▶ **Records**:
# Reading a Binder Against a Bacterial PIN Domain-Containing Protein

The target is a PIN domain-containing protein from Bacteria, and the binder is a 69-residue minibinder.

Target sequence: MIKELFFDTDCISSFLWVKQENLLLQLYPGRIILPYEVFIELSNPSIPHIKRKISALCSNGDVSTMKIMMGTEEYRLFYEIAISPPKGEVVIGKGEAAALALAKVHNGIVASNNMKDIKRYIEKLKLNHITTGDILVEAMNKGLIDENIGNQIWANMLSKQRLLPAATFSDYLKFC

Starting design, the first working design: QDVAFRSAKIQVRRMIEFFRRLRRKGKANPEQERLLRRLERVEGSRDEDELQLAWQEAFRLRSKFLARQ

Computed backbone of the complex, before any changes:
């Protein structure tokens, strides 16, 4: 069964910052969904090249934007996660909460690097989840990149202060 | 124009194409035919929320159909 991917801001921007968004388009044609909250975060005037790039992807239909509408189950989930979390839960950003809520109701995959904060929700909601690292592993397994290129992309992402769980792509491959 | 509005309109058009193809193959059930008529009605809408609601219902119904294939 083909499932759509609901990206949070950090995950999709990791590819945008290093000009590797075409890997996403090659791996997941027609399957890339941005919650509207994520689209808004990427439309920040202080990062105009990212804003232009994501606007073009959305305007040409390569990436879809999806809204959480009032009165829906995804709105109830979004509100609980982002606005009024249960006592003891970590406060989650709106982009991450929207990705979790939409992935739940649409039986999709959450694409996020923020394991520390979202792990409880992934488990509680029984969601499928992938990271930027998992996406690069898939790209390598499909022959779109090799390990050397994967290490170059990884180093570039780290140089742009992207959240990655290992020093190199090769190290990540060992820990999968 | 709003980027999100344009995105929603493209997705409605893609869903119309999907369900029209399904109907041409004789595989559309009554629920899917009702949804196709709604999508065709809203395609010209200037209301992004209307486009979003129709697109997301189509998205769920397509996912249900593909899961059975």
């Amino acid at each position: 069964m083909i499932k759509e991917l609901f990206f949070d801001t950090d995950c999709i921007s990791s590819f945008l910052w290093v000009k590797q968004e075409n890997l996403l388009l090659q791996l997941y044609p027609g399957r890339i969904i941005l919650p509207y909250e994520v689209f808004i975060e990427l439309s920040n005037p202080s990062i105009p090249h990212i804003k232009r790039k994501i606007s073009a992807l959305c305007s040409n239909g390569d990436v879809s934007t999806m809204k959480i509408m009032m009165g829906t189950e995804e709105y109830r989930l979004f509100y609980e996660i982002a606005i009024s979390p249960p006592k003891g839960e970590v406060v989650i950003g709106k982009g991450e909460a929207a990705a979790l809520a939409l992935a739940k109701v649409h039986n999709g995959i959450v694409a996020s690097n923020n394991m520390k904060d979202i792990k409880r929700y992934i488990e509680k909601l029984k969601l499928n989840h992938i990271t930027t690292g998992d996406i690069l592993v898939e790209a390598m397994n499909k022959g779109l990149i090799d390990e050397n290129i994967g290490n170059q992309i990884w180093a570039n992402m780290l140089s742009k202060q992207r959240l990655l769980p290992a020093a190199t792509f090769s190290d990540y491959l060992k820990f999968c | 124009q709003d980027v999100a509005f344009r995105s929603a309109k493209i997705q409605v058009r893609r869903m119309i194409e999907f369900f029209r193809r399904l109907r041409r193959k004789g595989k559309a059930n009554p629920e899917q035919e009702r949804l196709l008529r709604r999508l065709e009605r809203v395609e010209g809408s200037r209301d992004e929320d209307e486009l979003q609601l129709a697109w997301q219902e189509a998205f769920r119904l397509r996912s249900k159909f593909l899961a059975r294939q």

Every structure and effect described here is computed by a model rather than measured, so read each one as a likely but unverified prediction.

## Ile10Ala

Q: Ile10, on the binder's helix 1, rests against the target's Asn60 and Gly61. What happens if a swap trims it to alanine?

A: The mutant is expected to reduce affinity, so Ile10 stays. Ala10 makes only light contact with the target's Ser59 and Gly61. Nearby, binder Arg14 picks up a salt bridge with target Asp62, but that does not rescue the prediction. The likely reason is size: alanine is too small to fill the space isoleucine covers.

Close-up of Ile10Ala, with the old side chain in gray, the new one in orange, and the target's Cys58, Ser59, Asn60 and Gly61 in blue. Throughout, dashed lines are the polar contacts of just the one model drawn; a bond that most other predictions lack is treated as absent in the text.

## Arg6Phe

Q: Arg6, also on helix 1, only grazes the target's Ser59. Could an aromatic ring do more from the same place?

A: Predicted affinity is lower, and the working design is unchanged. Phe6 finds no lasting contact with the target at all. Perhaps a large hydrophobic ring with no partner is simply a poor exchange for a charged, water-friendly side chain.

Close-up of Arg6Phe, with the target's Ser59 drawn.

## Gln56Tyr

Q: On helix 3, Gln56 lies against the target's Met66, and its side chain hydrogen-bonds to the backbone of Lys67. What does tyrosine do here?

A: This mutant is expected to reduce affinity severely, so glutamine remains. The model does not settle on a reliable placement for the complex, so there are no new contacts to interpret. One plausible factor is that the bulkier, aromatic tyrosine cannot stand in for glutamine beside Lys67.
---
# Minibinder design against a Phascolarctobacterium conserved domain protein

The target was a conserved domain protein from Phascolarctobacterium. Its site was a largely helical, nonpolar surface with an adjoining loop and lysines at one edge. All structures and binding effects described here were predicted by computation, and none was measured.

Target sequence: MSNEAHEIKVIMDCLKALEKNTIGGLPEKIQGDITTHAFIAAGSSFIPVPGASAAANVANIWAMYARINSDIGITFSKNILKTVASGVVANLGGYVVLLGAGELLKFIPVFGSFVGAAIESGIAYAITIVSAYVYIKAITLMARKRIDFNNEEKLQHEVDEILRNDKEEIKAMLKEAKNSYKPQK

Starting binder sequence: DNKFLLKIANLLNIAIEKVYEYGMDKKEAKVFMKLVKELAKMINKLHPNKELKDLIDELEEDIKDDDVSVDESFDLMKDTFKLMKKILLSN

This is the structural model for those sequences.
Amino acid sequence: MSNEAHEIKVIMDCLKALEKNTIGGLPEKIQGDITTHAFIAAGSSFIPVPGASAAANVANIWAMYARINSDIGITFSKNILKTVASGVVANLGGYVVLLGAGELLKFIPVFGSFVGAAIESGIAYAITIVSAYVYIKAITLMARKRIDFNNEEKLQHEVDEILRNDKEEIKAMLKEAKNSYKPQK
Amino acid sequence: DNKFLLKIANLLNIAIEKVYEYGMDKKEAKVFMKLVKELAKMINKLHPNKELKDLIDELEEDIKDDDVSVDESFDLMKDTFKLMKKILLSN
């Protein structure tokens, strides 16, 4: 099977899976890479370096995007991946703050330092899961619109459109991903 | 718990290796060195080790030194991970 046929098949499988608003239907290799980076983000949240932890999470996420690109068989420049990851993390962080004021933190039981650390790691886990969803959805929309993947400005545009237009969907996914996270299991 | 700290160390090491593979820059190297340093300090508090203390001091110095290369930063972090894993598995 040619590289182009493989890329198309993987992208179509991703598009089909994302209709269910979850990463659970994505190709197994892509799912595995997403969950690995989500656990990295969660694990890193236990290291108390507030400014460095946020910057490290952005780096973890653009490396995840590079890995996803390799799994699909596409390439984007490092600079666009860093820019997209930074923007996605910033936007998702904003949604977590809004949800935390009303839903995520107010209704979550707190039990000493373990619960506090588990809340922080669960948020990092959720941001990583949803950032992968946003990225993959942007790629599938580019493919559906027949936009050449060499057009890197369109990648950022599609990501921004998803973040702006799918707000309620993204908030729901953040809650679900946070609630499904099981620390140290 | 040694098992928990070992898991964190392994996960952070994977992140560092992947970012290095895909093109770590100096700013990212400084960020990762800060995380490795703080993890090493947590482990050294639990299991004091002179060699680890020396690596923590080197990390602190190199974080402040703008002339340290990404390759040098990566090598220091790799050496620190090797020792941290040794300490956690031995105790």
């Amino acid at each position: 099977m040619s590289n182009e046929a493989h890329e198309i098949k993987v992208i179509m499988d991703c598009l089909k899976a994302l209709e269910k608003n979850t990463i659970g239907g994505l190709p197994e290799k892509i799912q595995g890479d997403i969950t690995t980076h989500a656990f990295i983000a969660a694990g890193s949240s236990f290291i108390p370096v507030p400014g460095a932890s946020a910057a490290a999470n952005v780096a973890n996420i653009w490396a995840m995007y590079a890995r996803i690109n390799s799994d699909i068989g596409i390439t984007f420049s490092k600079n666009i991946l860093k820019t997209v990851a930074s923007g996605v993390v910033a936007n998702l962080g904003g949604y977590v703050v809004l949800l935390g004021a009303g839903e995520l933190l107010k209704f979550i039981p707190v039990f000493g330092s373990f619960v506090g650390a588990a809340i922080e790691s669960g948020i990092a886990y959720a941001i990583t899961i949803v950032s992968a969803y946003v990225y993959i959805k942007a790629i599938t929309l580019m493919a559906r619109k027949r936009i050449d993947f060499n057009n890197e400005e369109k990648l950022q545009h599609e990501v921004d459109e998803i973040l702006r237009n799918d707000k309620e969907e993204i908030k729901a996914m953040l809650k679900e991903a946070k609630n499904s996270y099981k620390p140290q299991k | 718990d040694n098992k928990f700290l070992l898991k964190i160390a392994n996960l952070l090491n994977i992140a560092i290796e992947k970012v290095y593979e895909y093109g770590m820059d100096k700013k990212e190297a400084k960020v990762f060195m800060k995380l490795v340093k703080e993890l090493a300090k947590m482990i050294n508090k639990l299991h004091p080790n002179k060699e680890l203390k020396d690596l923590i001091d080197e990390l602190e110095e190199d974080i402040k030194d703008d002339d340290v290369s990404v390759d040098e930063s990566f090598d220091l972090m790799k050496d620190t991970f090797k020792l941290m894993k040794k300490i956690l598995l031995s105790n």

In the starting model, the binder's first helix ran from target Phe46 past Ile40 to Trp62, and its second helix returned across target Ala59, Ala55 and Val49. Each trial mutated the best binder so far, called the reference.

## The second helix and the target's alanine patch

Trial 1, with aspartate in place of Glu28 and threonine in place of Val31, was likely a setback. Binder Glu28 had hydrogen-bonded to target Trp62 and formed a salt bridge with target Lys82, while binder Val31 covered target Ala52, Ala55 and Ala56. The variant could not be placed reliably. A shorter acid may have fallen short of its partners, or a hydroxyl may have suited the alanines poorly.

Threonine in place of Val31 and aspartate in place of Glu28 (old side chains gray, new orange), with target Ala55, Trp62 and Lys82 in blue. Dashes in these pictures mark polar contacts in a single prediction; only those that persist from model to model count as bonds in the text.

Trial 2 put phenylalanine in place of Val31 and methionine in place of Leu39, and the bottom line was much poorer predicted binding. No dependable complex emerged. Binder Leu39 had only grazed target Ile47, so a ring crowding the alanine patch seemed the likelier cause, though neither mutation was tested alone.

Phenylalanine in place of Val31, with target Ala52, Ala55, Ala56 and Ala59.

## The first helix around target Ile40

▶ **Instructions to follow**: Using the listing above, copy exactly the line that contains "The target was", the line that contains "This is the", and each line that falls between them.

▶ **Solution to the exercise**:
The target was a conserved domain protein from Phascolarctobacterium. Its site was a largely helical, nonpolar surface with an adjoining loop and lysines at one edge. All structures and binding effects described here were predicted by computation, and none was measured.

Target sequence: MSNEAHEIKVIMDCLKALEKNTIGGLPEKIQGDITTHAFIAAGSSFIPVPGASAAANVANIWAMYARINSDIGITFSKNILKTVASGVVANLGGYVVLLGAGELLKFIPVFGSFVGAAIESGIAYAITIVSAYVYIKAITLMARKRIDFNNEEKLQHEVDEILRNDKEEIKAMLKEAKNSYKPQK

Starting binder sequence: DNKFLLKIANLLNIAIEKVYEYGMDKKEAKVFMKLVKELAKMINKLHPNKELKDLIDELEEDIKDDDVSVDESFDLMKDTFKLMKKILLSN

This is the structural model for those sequences.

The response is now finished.